Working toward clean water for all
Clean and healthy water is a basic human right. The UN’s Sustainable Development Goal No 6 is to improve the quality of water, so that everyone has access to clean water by 2030. To achieve this goal, we need to be able to measure and understand the quality of water and Ericsson is leading a project to develop a real-time water monitoring solution. The project is developed through the Digital Demo Stockholm initiative, initiated by the City of Stockholm. Other project partners are the Stockholm Water company, Royal Institute of Technology, Stockholm University, Linköping University and Telia Company.
We have now connected the first sensors in Stockholm and are retrieving data. This data will be analyzed and an algorithm layer will be developed to include predictability and early warning functionalities for the solution.
Why is it important to know and to predict the water quality and who would use this? To be able to secure clean and healthy drinking water, we need to know what is processed by the water plants and the quality of water in the distribution network. A massive deployment of sensors in a city’s water network would therefore be an asset; monitoring pollution flows and bacterial contamination so that water quality can be assured.
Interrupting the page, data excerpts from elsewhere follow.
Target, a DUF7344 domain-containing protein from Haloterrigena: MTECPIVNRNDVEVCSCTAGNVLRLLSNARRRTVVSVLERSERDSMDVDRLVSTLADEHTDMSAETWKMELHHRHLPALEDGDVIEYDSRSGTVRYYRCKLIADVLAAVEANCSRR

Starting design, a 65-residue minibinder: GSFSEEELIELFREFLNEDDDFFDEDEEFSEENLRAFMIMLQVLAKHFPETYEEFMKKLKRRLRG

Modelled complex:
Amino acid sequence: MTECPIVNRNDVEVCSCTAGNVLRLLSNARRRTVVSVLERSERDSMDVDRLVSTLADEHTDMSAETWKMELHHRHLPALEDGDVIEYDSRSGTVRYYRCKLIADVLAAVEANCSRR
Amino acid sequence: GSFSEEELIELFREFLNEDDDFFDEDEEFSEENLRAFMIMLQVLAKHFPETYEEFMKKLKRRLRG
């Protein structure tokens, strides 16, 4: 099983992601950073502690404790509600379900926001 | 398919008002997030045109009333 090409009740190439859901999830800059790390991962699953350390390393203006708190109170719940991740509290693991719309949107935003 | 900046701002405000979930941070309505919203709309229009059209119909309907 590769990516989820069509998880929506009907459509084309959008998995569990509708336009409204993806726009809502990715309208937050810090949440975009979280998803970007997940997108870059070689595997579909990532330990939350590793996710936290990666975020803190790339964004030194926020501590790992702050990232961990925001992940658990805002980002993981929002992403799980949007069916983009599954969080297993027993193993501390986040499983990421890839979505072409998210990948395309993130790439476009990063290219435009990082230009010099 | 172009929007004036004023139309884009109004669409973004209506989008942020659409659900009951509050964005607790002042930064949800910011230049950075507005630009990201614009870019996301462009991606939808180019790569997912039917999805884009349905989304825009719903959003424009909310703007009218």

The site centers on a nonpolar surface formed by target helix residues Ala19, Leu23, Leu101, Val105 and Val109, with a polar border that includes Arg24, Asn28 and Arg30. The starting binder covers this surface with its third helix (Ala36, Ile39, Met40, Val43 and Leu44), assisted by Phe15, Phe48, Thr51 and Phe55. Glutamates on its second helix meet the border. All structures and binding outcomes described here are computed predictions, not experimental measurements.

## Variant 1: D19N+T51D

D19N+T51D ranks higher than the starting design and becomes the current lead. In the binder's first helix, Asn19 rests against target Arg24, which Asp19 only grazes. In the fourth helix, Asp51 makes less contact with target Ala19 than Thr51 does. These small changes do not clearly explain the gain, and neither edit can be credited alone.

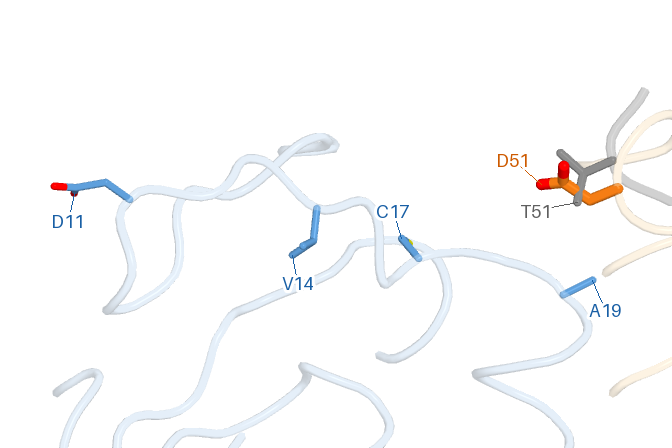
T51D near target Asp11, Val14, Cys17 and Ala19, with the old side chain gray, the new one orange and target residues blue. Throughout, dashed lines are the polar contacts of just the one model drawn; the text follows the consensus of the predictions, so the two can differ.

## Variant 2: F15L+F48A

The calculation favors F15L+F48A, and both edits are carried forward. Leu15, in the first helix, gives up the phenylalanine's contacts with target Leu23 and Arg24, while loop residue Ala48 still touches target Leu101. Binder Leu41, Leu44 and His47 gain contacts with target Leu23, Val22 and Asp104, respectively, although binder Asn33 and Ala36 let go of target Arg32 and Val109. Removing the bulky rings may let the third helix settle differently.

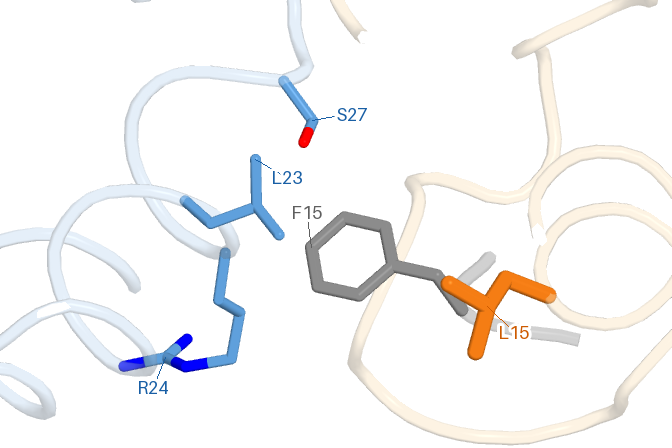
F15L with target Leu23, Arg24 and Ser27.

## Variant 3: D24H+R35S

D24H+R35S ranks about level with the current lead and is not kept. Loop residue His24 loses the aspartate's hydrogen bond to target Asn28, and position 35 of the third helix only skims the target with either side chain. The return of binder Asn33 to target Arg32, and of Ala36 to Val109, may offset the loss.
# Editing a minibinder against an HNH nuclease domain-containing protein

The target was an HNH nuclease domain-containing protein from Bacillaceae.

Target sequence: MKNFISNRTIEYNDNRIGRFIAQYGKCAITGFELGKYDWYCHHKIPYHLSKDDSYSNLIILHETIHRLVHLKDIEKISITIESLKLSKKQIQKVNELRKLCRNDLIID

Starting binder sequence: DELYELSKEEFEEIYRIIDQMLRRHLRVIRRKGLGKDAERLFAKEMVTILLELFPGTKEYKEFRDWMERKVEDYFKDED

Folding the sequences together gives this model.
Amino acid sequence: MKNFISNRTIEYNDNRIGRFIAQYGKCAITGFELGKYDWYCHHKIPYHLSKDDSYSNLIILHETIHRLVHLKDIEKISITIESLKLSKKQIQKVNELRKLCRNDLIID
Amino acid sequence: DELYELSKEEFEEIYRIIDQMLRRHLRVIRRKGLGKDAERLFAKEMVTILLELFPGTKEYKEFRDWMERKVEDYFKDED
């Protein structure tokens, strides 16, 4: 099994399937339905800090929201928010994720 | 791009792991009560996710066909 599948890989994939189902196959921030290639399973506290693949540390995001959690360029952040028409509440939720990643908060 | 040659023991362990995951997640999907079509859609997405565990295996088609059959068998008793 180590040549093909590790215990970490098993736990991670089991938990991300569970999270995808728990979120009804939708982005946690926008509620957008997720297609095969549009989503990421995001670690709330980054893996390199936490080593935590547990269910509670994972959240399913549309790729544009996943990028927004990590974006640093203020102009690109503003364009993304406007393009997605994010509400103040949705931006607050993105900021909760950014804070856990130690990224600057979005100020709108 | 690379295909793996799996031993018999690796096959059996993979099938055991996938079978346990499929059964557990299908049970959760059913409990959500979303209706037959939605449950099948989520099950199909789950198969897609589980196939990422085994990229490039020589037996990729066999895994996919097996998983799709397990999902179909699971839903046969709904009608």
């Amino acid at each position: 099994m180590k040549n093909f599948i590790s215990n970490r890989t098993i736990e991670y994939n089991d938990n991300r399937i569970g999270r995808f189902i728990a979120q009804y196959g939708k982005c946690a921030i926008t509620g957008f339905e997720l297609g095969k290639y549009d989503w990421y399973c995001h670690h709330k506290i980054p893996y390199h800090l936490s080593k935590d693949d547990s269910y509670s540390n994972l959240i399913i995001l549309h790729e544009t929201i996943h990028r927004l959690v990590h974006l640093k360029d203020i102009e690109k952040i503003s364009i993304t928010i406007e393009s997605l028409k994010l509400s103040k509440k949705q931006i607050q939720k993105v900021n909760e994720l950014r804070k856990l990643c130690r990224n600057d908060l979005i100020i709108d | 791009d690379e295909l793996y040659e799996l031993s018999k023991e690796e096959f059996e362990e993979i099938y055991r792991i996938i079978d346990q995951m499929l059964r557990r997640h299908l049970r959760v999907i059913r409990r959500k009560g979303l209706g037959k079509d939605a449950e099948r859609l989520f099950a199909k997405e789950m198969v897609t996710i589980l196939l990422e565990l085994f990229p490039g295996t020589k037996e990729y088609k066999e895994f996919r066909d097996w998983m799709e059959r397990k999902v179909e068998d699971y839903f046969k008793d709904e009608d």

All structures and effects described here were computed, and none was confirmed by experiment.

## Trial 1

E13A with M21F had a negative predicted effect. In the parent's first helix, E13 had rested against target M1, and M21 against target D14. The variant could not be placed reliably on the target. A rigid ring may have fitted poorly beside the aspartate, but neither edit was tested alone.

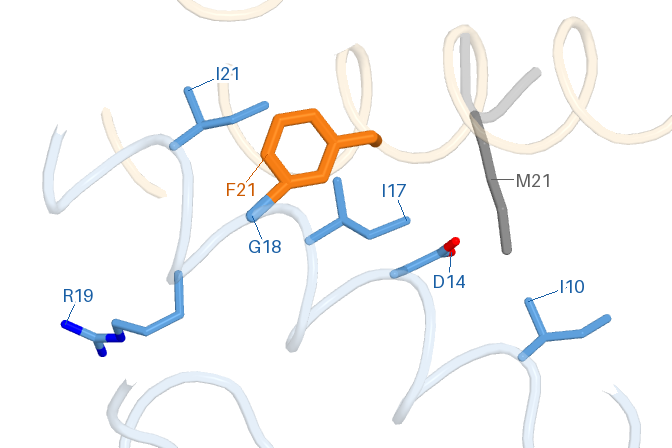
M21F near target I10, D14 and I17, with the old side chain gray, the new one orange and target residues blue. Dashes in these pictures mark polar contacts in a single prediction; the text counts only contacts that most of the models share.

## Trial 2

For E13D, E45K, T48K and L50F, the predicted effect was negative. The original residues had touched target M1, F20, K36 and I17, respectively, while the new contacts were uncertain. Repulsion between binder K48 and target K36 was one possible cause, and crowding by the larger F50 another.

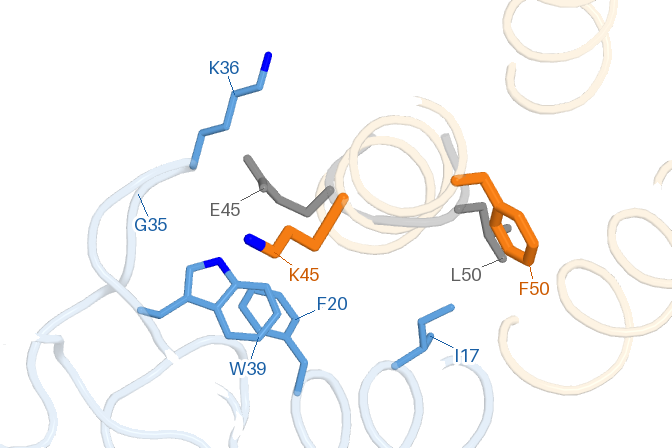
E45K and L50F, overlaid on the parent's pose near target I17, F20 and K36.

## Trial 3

Further on, a digitalized solution will be real time and give us simultaneous knowledge of the water status, and minimize the need for time-consuming manual sampling and lab testing. A digitalized solution will give water utilities and cities a tool to minimize their lead times, take informed decisions and thus continue to secure access to clean and healthy water.
Different parameters are measured, such as temperature, conductivity, dissolved oxygen, oxidation-reduction potential, and pH. All of these parameters are used to assess water quality. For example the amount of dissolved oxygen can be a proxy for bacterial contamination or algae bloom and high conductivity readings in fresh water can indicate pollution. The data received from the sensors will be analyzed and our university partners will lead the development of the algorithms, where all the data is combined, to give an understanding of the current water status, as well as provide predictions based on the wide deployment of sensors.
The solution is built on Ericsson’s IoT Accelerator which manages the devices and data as well as performing the analysis of sensor data. The sensors send data in regular intervals through the LTE cellular network, and can therefore be deployed anywhere where there is connectivity. During 2017, we aim to connect sensors through Narrow Band IoT, with advantages such as deep coverage and low power consumption.
The water monitoring solution we are developing will be a future tool for cities and water utilities around the globe. By knowing the status of the water in real time, cities will be able to take measures if any pollution is detected and we as citizens can continue to enjoy safe water.
During the development of the project, we have received positive feedback from many cities around the globe and the aim is to have the solution ready during 2018. As a teaser, we will deploy a sensor in the Swedish city of Visby during the annual Almedalen event in July, where everyone will be able to see the water quality in real time to feel secure during their morning swim.